While the current investment environment is very challenging, the biggest risk that most investors with a long-term horizon face is not losing money, but not having enough of it. That’s why there’s no alternative to staying invested in a well-diversified portfolio.
Although there’s no magic formula, there are some prudent steps that can be taken to get through these challenging times. Here are three simple and proven investment strategies to consider:
1. Avoid extremes
There’s a growing group of investors who think they should concentrate their portfolios on a few big technology stocks – especially because of their strong performance during the COVID-19 crisis. That’s because the dopamine hit investors get when they make a correct bet on the market direction is often very stimulating.

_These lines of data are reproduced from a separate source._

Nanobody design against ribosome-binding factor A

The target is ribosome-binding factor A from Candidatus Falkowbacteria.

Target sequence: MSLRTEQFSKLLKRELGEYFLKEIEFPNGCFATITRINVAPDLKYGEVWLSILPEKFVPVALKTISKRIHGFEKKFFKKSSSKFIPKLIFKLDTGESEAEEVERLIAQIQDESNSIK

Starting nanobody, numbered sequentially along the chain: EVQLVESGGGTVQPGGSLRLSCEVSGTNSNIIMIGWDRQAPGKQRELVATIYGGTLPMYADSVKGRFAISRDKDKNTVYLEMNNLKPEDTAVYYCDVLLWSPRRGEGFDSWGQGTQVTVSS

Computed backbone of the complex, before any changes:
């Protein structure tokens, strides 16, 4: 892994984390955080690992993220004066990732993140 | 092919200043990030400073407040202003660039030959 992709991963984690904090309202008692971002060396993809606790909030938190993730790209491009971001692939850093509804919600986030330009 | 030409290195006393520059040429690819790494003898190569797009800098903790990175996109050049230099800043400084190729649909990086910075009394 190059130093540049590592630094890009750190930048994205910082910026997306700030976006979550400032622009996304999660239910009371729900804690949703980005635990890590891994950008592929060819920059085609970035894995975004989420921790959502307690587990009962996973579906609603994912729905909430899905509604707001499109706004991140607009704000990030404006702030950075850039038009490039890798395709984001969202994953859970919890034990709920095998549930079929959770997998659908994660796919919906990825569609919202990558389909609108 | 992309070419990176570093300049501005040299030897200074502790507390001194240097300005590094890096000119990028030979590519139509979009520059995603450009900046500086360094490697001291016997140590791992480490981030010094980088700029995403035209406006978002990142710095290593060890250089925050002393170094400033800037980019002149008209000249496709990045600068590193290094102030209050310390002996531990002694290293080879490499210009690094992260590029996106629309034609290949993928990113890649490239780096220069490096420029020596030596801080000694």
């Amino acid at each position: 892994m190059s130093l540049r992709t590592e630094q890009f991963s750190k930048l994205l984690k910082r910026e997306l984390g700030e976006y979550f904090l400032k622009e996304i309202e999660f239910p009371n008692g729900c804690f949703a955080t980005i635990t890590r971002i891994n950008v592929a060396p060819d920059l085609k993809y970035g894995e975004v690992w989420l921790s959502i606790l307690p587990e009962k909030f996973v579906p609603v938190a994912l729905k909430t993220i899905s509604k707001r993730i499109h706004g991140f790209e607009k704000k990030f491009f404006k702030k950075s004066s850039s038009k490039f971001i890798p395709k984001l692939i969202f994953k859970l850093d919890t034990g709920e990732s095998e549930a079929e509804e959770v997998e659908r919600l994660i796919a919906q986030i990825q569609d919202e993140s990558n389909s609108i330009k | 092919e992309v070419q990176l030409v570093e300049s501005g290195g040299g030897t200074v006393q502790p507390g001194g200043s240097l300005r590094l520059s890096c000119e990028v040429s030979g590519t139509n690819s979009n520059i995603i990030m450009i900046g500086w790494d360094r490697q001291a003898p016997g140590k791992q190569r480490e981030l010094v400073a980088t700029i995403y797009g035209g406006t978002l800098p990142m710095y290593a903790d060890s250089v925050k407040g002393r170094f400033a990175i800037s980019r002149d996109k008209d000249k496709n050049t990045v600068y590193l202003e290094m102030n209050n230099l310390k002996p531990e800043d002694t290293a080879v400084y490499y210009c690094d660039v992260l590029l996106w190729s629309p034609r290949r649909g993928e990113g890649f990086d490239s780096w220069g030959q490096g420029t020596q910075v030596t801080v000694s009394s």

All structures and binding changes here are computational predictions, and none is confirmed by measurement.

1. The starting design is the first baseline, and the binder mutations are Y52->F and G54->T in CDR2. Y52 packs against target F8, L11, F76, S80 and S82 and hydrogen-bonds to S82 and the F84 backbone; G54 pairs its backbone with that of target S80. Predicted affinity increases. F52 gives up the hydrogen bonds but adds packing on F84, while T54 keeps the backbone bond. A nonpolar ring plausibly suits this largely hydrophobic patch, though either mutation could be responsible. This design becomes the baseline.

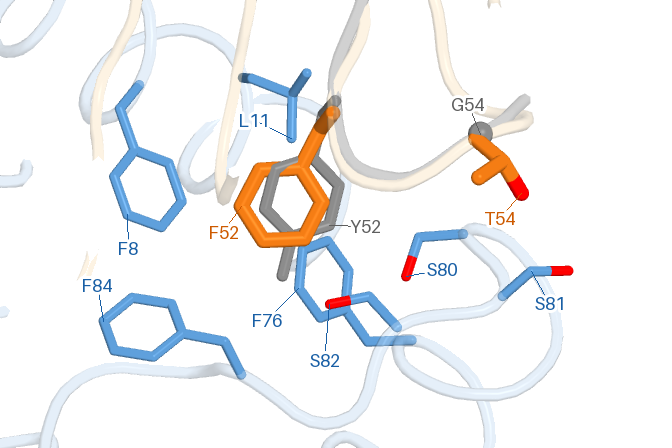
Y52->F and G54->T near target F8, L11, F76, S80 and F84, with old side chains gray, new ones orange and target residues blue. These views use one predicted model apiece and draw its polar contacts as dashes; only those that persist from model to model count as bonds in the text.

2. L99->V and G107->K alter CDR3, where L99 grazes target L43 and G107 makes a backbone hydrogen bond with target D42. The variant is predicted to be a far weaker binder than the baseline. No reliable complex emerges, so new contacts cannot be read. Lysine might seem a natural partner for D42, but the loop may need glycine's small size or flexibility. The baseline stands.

That effect becomes difficult for investors to control and, as long as it’s working, they’re encouraged to take on more and more extreme bets on the market’s direction. They will consider it a better strategy than diversification.
The problem with this approach is that no stock or sector outperforms the market all the time. One day, something else will replace the performance generated by the big technology stocks – and nobody knows what that will be.
That’s why good advisors preach diversification even if it makes many investors feel remorseful in the short term. These advisors will also remind investors that diversification means getting the good, missing out on the extraordinary, but preventing the tragic.
For investors who are adamant on making such bets, advisors can suggest that they set up a “fun portfolio” in which they can place a smaller amount of money in a self-directed account. That will allow them to attempt to time the market without putting all of their assets at risk.
It’s an easy way for investors to fulfill that urge while ensuring most of their assets remain in well-diversified portfolios.
2. Prevent the default to cash
Faced with one of the most challenging investment environments in decades, some investors will shy away from investing altogether and default to cash. Although a global pandemic and growing geopolitical tension are two very good reasons to stay on the sidelines right now, there’s a big risk in doing so.
Holding too much cash in a portfolio leads to a vicious cycle. When the market goes up, investors tell themselves they’ll wait for the next correction; then, when the market goes down, they’ll say that they’ll wait for it to drop further. As such, investors who succumbed to a “cash addiction” in 2000, 2008, or even this past March paid a heavy price. Of course, it’s easy to look back at these dates in hindsight and say that investing during these periods was a no-brainer, but that’s never the case.
Finally, the accompanying table shows the lousy returns cash has provided to investors during the past 10 years. It’s very difficult for investors to reach their life goals if they get a negative real rate of return 10 years in a row. That’s why advisors help fight the addiction to cash among some investors by focusing on their financial plans, making sure they stay invested, and by helping them manage the inevitable cycles of fear and greed.
3. Focus on preparation more than predictions
Predictions are about trying to forecast the future while preparation is about setting the right expectations for whatever may hold. Investing has a lot more to do with preparation as it’s very difficult to foresee what will happen in the future correctly.
Good advisors can help investors prepare by performing a “pre-mortem” of their investment portfolios to know what could go wrong and how they should react if those scenarios were to happen. For example, advisors can help investors prepare for a situation in which tech stocks could fall by 25 per cent in a short time – and whether they should buy more shares or liquidate their positions.
Preparing for these situations ahead of time allows investors to follow a process instead of their emotions when these events happen. That leads to better results in the long term.
Jonathan Durocher is president of National Bank Financial Wealth Management.